7. Le Comité estime que, s'agissant des rôles impartis à la "société civile organisée", le document n'accorde pas une place suffisante aux associations. Celles-ci, dans des conditions souvent difficiles et sans luxe de moyens, mènent une action importante en matière d'inclusion et de cohésion sociales, notamment aux niveaux régionaux et locaux. Elles mobilisent des énergies, des capacités inventives. Elles créent du lien social selon des modes de solidarité ne relevant ni du rôle des collectivités publiques ni de celui des entreprises à but lucratif.

8. Le Comité estime que "la Charte des droits fondamentaux devrait dépasser le cadre d'une déclaration solennelle et constituer un véritable engagement politique, social et civique". Le Comité estime surtout que la Charte doit être un processus d'ouverture et participatif au niveau communautaire, dans lequel la société civile organisée puisse s'exprimer et assurer le plein respect et l'application des droits et des obligations repris dans la Charte. Au niveau institutionnel, le Comité considère qu'il représente la société civile organisée au niveau européen et, pour cette raison, dans le cadre d'un tel processus d'intégration et de révision, il conviendrait de lui octroyer formellement un statut consultatif correspondant à ses missions(5).

III. CONCLUSION

Il est vraisemblable, voire probable que l'adoption d'un "agenda social" marquerait plus qu'une étape, c'est-à-dire un tournant, dans la construction européenne. Le document de la Commission le dessine.
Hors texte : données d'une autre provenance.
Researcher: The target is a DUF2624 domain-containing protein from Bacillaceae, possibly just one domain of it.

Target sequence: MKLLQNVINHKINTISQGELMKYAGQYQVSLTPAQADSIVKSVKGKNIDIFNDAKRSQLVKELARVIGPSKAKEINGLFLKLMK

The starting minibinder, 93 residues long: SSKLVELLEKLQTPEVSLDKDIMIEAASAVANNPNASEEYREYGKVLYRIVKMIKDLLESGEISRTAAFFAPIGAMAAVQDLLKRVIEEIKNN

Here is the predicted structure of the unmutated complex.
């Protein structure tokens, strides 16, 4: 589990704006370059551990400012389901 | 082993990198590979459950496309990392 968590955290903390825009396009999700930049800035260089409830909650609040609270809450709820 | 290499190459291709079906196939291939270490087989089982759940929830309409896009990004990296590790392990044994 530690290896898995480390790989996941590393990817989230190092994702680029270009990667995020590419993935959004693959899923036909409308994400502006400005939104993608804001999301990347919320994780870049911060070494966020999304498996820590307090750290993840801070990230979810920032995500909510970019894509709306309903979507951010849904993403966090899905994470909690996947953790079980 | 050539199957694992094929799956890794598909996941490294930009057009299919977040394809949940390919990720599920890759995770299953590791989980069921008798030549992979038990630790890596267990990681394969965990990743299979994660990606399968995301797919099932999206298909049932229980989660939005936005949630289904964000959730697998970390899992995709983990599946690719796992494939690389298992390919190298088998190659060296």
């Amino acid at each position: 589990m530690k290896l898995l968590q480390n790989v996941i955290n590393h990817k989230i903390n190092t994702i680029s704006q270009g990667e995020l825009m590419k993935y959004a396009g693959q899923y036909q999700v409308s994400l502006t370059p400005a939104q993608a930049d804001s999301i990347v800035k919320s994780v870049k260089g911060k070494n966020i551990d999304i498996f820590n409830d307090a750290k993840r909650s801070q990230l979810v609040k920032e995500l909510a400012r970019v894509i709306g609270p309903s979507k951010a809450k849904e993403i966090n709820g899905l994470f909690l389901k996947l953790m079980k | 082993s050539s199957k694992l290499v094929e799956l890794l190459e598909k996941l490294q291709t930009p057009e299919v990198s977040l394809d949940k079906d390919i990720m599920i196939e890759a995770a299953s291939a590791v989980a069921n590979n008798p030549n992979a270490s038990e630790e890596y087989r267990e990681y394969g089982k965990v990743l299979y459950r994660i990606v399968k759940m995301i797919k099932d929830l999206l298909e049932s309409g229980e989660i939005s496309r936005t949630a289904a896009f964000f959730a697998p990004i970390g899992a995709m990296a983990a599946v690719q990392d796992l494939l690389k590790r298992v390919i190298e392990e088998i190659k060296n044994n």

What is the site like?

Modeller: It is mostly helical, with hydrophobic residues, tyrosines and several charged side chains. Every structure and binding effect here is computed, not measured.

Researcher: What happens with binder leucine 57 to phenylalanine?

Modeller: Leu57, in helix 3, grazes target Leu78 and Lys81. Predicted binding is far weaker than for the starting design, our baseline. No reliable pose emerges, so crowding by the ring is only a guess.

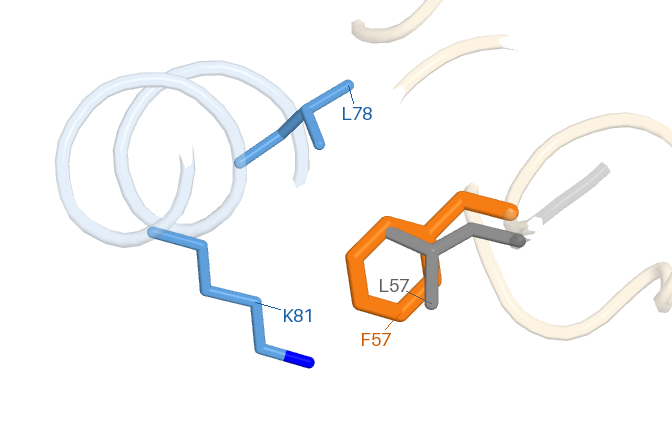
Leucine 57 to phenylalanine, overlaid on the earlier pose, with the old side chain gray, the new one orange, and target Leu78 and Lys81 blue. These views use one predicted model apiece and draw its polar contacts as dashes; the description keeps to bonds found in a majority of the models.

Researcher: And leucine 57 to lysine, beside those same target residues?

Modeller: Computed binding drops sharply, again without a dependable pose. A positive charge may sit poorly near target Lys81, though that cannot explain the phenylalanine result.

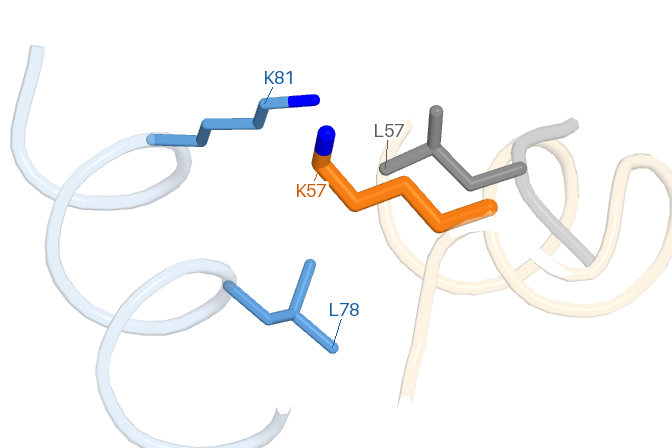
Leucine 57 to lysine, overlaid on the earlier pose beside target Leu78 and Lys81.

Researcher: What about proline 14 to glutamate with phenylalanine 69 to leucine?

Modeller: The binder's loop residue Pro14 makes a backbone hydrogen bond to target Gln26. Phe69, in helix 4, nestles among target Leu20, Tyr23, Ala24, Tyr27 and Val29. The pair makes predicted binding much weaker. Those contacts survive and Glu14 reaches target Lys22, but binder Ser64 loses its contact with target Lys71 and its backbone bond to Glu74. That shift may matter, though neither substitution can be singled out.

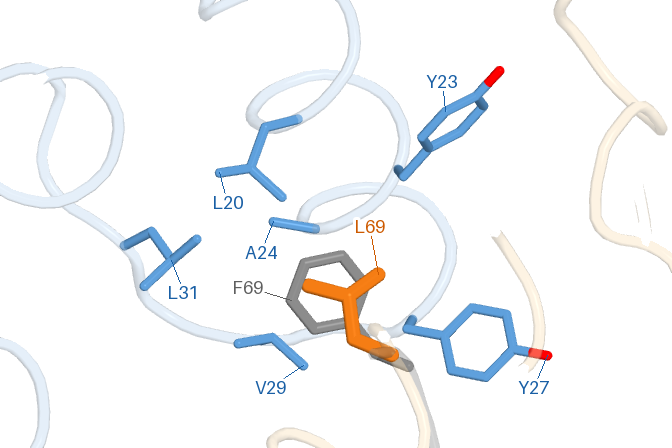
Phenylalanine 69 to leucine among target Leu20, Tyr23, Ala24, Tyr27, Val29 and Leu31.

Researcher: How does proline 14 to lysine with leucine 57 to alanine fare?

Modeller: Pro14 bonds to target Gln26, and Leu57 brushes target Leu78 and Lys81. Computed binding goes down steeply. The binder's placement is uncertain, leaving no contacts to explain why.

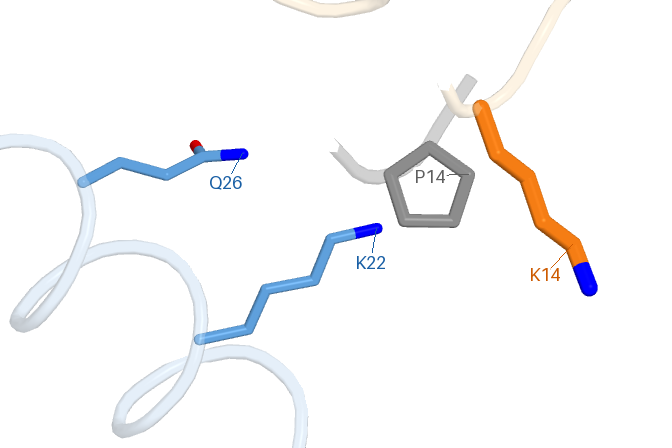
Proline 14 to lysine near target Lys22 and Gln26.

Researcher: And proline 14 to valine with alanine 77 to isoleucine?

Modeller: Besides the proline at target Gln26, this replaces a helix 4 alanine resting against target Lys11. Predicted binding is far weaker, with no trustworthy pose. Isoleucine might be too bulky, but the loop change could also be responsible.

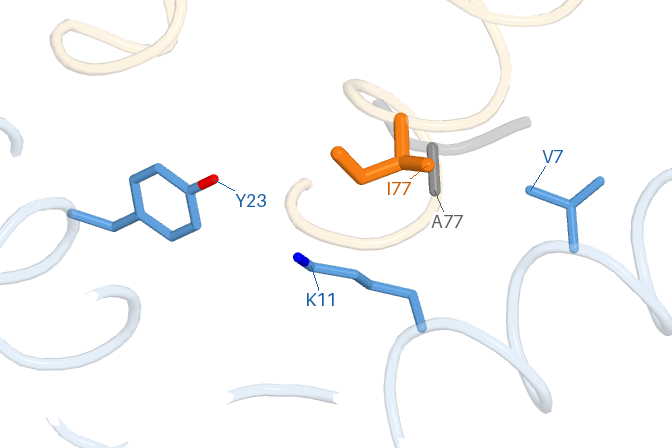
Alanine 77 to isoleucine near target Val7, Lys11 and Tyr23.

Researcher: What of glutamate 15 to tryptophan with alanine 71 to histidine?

Le souhait du Comité est, à ce stade, comme à d'autres à venir, d'aider à rendre la trajectoire nouvelle aussi visible et féconde que possible.

Bruxelles, le 19 octobre 2000.

Le Président

du Comité économique et social

Göke Frerichs

(1) Voir avis du CES sur "La lutte contre l'exclusion sociale".

(2) COM(2000) 379 final, préface, 3e paragraphe.

(3) Avis d'initiative du CES sur "Les travailleurs âgés".

(4) Avis d'initiative du CES sur la "Santé et sécurité sur le lieu de travail - application des mesures communautaires et nouveaux risques" - JO C 51 du 23.2.2000.

Avis du CES sur les "Lignes directrices pour les politiques de l'emploi des États membres en 2001".

(5) Avis d'initiative du CES sur "Vers une Charte des droits fondamentaux de l'Union européenne".